Le Ministre a confirmé qu’il « suivait quotidiennement le dossier des boutiques et de la nourriture pour protéger les détenus contre l’extorsion, conformément aux directives du Ministère et du Gouvernement en matière de protection des droits de l’homme, y compris les détenus », tout en empêchant la vente de produits aux détenus « qui figurent sur la liste du Ministère de la justice ».

Il a déclaré que « les rapports des organismes de contrôle du Ministère indiquent que les entreprises pénitentiaires n’ont pas été équipées de matériel « en totalité, bien qu’elles aient payé leurs prestations financières pour les années précédentes ».

Bien que la corruption soit répandue dans toutes les institutions de l’État iraquien, peu de procès ont lieu dans ces affaires, et les poursuites sont dirigées contre de jeunes fonctionnaires.

Le nouveau Gouvernement iraquien a fait de la lutte contre la corruption une de ses priorités.

L’annonce du vol de 2,5 milliards de dollars de taxes à l’automne 2022 est l’un des nombreux scandales de corruption à secourir le pays, connu sous le nom de « vol de siècle » .

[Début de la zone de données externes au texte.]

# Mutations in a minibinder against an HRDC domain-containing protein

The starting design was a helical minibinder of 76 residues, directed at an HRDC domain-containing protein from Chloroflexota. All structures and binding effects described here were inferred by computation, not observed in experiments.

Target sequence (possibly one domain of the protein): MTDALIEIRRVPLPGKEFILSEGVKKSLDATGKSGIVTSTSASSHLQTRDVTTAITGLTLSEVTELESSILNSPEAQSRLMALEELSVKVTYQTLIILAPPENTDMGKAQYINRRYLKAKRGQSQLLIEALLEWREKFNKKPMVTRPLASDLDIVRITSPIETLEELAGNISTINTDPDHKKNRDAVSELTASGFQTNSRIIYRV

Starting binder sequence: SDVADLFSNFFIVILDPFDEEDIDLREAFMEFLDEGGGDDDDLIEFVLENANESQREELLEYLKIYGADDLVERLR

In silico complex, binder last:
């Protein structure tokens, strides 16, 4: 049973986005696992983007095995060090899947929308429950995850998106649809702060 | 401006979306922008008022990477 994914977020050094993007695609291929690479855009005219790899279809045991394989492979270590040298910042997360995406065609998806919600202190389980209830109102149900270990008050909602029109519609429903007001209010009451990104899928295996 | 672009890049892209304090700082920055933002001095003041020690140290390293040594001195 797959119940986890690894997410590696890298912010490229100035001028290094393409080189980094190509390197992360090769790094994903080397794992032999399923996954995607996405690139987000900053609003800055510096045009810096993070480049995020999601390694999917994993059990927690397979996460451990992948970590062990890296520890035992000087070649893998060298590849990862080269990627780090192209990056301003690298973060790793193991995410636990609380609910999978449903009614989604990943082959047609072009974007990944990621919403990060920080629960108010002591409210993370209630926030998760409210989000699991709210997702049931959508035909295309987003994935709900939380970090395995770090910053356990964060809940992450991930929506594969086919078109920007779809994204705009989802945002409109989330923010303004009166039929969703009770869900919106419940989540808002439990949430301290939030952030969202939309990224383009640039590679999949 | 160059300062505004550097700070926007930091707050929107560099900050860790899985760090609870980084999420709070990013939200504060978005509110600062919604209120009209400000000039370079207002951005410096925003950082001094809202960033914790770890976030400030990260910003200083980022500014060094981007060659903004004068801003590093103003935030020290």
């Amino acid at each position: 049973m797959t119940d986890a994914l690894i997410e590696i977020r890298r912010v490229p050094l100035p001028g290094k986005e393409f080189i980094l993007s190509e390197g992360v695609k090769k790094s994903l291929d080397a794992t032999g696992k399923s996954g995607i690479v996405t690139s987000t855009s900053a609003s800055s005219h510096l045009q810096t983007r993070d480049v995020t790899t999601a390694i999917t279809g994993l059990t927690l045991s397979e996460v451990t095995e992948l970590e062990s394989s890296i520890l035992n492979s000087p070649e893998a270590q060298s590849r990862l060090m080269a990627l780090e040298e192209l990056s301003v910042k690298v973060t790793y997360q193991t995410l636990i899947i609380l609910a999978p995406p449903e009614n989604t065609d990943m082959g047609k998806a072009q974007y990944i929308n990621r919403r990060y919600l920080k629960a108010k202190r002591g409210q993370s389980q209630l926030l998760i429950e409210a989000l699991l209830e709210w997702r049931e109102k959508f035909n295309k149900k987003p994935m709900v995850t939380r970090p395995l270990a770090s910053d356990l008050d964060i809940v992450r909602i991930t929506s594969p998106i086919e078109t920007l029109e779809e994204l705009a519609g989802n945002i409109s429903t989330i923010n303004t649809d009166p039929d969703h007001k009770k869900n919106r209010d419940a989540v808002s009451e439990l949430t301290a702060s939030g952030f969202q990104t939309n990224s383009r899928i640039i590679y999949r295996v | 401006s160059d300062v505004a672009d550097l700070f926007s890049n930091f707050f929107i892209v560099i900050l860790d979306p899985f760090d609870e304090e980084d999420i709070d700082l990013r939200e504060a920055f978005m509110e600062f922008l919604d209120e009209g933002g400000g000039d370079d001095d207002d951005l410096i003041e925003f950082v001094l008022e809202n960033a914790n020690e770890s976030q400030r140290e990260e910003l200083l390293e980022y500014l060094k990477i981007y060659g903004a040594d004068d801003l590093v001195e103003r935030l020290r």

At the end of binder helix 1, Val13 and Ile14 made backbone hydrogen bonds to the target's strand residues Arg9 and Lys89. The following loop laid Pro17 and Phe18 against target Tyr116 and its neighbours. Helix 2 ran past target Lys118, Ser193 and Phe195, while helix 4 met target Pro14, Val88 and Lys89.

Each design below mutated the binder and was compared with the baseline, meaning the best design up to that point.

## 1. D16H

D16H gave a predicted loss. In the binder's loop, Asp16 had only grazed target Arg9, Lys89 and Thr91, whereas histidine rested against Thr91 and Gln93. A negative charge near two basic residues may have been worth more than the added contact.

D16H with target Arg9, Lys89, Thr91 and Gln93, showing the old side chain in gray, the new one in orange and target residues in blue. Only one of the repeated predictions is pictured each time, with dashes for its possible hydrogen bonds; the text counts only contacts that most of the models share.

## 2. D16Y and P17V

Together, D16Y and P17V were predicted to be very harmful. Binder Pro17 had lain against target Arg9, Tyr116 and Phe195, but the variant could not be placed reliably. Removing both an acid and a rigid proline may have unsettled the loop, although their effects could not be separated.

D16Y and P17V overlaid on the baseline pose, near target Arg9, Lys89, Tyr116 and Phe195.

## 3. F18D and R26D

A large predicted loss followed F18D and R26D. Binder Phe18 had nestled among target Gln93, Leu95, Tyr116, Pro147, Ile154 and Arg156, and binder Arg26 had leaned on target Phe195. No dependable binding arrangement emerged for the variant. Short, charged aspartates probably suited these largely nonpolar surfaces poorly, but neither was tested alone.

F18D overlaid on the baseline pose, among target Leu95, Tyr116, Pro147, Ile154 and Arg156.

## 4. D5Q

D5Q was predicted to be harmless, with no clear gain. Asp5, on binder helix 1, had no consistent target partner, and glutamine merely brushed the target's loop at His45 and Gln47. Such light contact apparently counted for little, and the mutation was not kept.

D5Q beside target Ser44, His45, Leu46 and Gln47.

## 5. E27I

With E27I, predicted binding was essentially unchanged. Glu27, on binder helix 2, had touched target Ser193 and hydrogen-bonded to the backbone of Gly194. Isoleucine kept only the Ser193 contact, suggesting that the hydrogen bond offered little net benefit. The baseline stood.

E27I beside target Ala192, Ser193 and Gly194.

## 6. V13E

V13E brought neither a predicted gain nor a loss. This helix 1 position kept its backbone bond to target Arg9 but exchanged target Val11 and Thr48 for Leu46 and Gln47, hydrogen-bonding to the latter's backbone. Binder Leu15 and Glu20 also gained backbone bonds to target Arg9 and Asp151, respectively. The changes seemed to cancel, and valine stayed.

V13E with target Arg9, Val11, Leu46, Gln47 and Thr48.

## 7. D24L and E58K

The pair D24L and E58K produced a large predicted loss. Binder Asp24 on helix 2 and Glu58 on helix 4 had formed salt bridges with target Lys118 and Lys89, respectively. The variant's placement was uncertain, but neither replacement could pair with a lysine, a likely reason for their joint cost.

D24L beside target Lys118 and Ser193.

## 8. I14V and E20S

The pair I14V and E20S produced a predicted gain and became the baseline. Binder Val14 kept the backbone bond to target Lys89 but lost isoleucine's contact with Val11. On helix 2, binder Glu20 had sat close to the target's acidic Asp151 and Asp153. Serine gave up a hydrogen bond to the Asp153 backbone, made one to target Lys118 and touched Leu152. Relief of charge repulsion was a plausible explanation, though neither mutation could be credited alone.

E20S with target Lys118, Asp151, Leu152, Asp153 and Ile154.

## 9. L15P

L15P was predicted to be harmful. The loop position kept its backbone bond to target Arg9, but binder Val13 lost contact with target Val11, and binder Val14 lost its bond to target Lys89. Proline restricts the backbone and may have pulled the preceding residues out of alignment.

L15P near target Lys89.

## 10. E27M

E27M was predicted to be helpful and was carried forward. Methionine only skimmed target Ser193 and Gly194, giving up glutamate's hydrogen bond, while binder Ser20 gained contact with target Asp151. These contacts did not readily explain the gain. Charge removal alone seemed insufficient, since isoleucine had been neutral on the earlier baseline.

Le Gouvernement iraquien et la Commission pour l’intégrité ont annoncé que des millions de fonds pillés avaient été recouvrés, ce qui a suscité des critiques et des accusations de la part des autorités, selon lesquelles elles n’auraient pas pris les mesures nécessaires pour récupérer les fonds détournés, alors que la corruption constituait un véritable défi pour les autorités.

Dans une lettre en décembre dernier, la Représentante spéciale du Secrétaire général de l’ONU pour l’Irak, Jeanine Hennis-Plasschaert, a souligné que « la corruption endémique et systématique est l’un des plus grands défis de l’Irak », notant que « les coûts économiques et les effets négatifs sur la stabilité et la prospérité sont énormes ».

Elle a ajouté que la corruption « privait les citoyens de leurs droits, décourageait l’investissement international et privait l’État des ressources nécessaires pour fournir à ses citoyens des écoles, des hôpitaux, des routes et d’autres services publics inaccessibles ».